» **EXERCISE BRIEF**: For each line below that includes the word "synthase", make a copy.

*** SUPPLIED MATERIAL ***

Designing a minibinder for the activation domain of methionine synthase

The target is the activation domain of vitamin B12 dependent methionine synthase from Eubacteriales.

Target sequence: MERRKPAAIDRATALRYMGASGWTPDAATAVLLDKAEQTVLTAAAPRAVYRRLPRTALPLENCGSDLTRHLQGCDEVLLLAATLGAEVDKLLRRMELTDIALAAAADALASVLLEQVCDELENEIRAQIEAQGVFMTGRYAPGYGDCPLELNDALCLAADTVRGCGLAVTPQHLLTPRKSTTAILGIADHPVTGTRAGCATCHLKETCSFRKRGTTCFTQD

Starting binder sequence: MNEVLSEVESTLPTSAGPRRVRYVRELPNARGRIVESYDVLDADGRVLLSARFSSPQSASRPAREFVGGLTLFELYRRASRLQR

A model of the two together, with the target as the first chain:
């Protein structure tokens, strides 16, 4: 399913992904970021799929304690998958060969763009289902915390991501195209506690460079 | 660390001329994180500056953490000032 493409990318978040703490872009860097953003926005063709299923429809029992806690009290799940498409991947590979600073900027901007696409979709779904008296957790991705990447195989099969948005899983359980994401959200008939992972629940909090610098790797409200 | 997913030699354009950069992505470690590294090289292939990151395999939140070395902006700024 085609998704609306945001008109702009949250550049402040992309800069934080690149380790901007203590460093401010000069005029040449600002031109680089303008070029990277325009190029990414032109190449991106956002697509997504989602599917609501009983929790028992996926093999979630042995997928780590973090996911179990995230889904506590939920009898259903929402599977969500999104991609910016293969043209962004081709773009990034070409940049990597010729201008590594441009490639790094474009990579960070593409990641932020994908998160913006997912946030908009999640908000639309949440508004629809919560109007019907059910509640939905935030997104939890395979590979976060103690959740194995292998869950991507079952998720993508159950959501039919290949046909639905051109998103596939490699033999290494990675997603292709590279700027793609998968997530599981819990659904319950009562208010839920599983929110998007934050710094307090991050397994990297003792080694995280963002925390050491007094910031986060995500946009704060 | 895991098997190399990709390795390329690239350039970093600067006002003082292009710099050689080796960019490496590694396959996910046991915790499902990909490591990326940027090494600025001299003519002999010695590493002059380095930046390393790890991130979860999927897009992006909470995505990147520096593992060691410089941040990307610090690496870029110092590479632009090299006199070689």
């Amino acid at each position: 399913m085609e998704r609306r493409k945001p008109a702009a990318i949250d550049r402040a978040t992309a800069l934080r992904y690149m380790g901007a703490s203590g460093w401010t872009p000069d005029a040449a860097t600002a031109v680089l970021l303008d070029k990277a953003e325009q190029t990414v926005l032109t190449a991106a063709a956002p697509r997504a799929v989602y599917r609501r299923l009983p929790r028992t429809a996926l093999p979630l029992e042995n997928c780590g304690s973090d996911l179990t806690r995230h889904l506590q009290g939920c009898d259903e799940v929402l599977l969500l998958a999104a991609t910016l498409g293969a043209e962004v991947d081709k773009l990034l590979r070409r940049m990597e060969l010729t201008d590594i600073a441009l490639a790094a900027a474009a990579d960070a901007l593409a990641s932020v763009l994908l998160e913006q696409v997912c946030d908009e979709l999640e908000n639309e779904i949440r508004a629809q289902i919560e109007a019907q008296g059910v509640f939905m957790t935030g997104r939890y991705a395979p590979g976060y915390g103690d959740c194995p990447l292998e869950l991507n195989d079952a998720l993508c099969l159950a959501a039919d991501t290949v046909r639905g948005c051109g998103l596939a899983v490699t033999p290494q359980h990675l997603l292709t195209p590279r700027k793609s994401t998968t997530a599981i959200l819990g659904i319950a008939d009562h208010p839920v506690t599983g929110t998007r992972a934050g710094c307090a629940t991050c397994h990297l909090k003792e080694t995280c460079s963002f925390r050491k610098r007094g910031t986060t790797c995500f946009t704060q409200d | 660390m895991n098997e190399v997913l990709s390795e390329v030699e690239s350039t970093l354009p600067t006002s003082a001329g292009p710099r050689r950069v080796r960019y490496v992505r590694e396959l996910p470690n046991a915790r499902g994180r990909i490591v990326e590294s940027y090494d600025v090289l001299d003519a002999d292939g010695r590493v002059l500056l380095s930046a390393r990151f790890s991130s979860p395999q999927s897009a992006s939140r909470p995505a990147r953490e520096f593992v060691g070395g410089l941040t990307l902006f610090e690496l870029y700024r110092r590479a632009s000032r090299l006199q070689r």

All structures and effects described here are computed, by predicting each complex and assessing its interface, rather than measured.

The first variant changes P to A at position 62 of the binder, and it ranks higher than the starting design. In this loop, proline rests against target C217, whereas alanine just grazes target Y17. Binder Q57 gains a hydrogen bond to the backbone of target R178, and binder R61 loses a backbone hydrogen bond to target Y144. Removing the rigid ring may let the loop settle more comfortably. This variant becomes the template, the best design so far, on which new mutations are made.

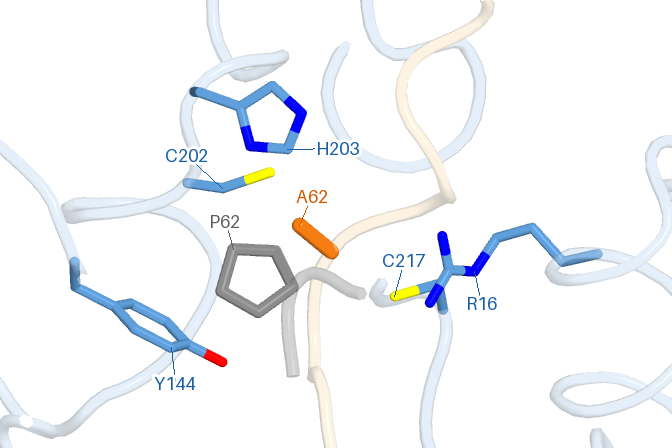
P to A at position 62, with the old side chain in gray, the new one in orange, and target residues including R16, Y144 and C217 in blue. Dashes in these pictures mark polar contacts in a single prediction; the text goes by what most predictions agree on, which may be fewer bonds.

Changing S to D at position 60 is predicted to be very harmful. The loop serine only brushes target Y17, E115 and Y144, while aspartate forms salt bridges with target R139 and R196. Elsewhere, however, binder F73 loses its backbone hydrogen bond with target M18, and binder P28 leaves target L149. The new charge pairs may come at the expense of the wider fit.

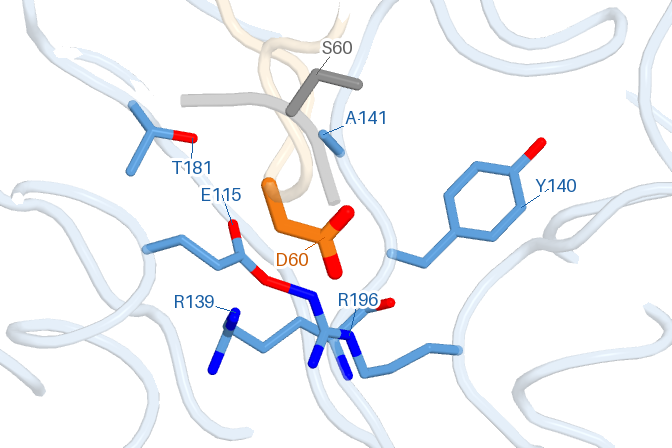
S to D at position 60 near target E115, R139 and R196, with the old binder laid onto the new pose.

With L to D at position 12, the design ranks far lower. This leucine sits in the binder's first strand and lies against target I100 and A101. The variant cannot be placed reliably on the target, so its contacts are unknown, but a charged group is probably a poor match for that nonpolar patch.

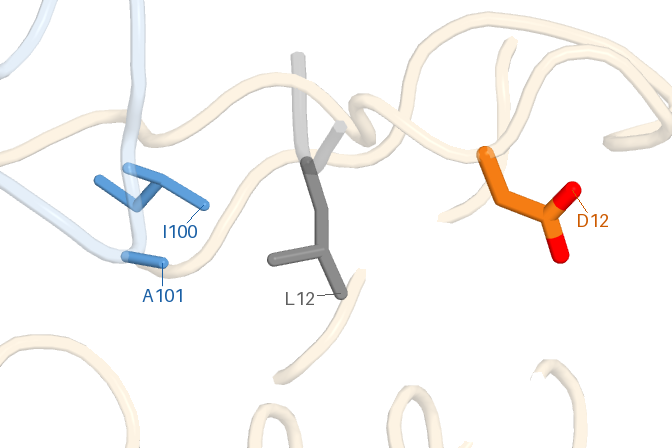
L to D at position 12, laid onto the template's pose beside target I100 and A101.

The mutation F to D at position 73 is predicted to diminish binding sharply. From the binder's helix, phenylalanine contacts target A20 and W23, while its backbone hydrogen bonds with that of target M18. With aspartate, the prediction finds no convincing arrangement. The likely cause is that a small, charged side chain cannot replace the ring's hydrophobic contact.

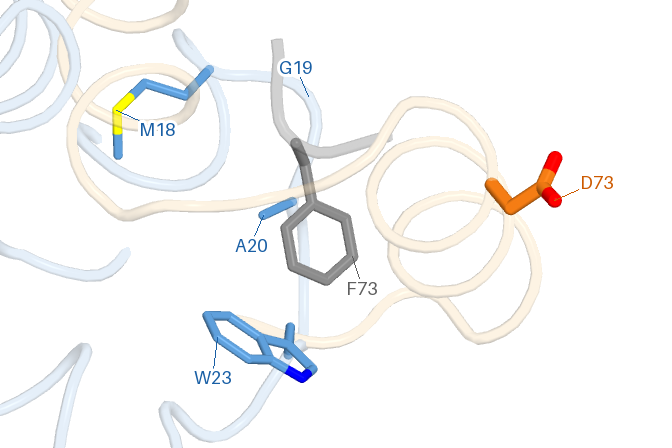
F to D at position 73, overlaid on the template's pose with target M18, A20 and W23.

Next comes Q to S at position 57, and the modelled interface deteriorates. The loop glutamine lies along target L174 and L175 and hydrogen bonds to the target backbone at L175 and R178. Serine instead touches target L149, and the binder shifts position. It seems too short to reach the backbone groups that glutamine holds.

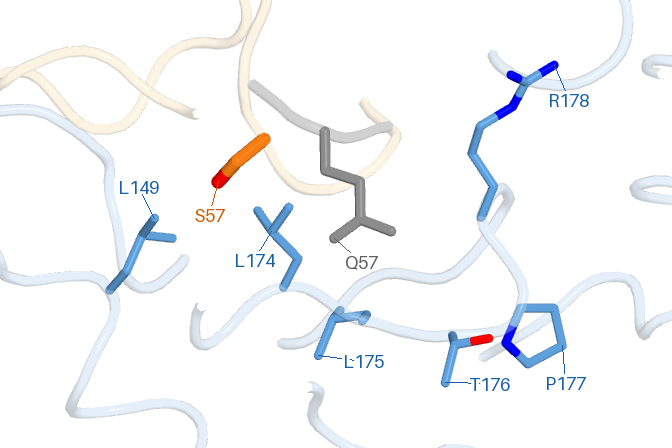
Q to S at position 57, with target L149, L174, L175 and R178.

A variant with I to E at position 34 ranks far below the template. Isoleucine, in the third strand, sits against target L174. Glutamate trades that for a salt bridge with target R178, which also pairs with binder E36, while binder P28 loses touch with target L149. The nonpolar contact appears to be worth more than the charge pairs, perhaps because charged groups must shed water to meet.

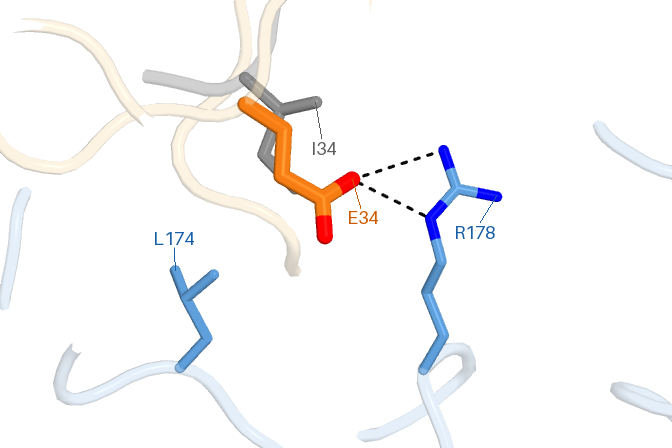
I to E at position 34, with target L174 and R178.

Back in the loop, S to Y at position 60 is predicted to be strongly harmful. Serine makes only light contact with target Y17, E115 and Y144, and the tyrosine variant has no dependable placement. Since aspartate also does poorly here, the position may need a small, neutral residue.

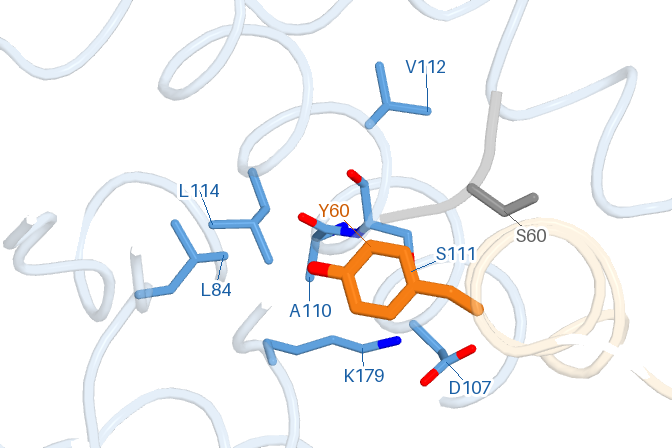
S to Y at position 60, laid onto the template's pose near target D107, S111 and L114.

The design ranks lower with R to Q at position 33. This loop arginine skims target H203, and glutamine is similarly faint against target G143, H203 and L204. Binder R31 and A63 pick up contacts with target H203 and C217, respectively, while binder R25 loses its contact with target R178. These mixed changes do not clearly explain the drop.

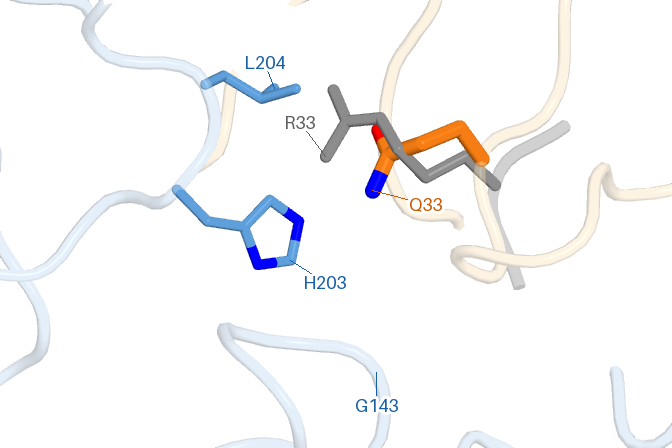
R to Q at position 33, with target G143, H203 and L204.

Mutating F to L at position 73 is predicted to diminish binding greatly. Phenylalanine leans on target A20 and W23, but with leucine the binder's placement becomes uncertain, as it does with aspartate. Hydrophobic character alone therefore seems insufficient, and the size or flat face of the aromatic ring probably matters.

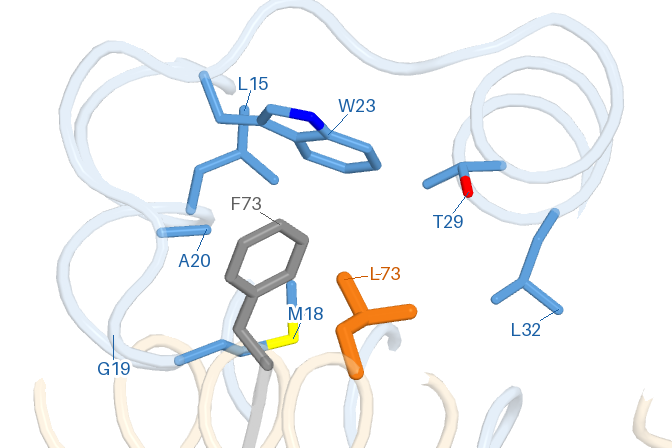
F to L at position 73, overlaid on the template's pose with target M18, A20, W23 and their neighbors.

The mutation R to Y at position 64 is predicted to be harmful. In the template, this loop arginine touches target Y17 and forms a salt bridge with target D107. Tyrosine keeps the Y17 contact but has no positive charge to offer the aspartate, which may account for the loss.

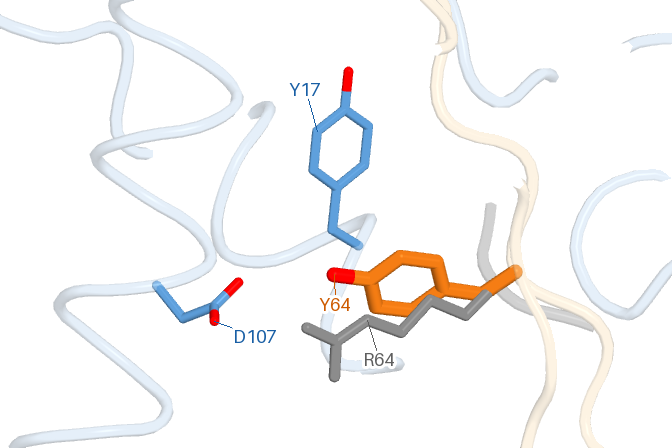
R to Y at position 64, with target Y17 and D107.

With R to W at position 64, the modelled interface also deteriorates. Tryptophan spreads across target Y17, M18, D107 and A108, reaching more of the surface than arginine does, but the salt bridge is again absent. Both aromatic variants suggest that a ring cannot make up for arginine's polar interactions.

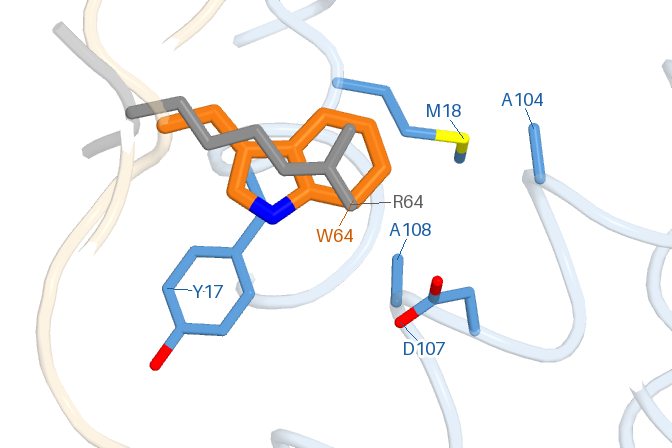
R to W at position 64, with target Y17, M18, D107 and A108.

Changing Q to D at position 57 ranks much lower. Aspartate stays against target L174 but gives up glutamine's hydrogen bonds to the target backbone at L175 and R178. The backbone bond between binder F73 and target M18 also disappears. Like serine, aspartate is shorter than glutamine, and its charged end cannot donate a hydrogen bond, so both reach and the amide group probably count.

*** End of SUPPLIED MATERIAL ***

» **RESPONSE TO THIS EXERCISE**:
Designing a minibinder for the activation domain of methionine synthase
The target is the activation domain of vitamin B12 dependent methionine synthase from Eubacteriales.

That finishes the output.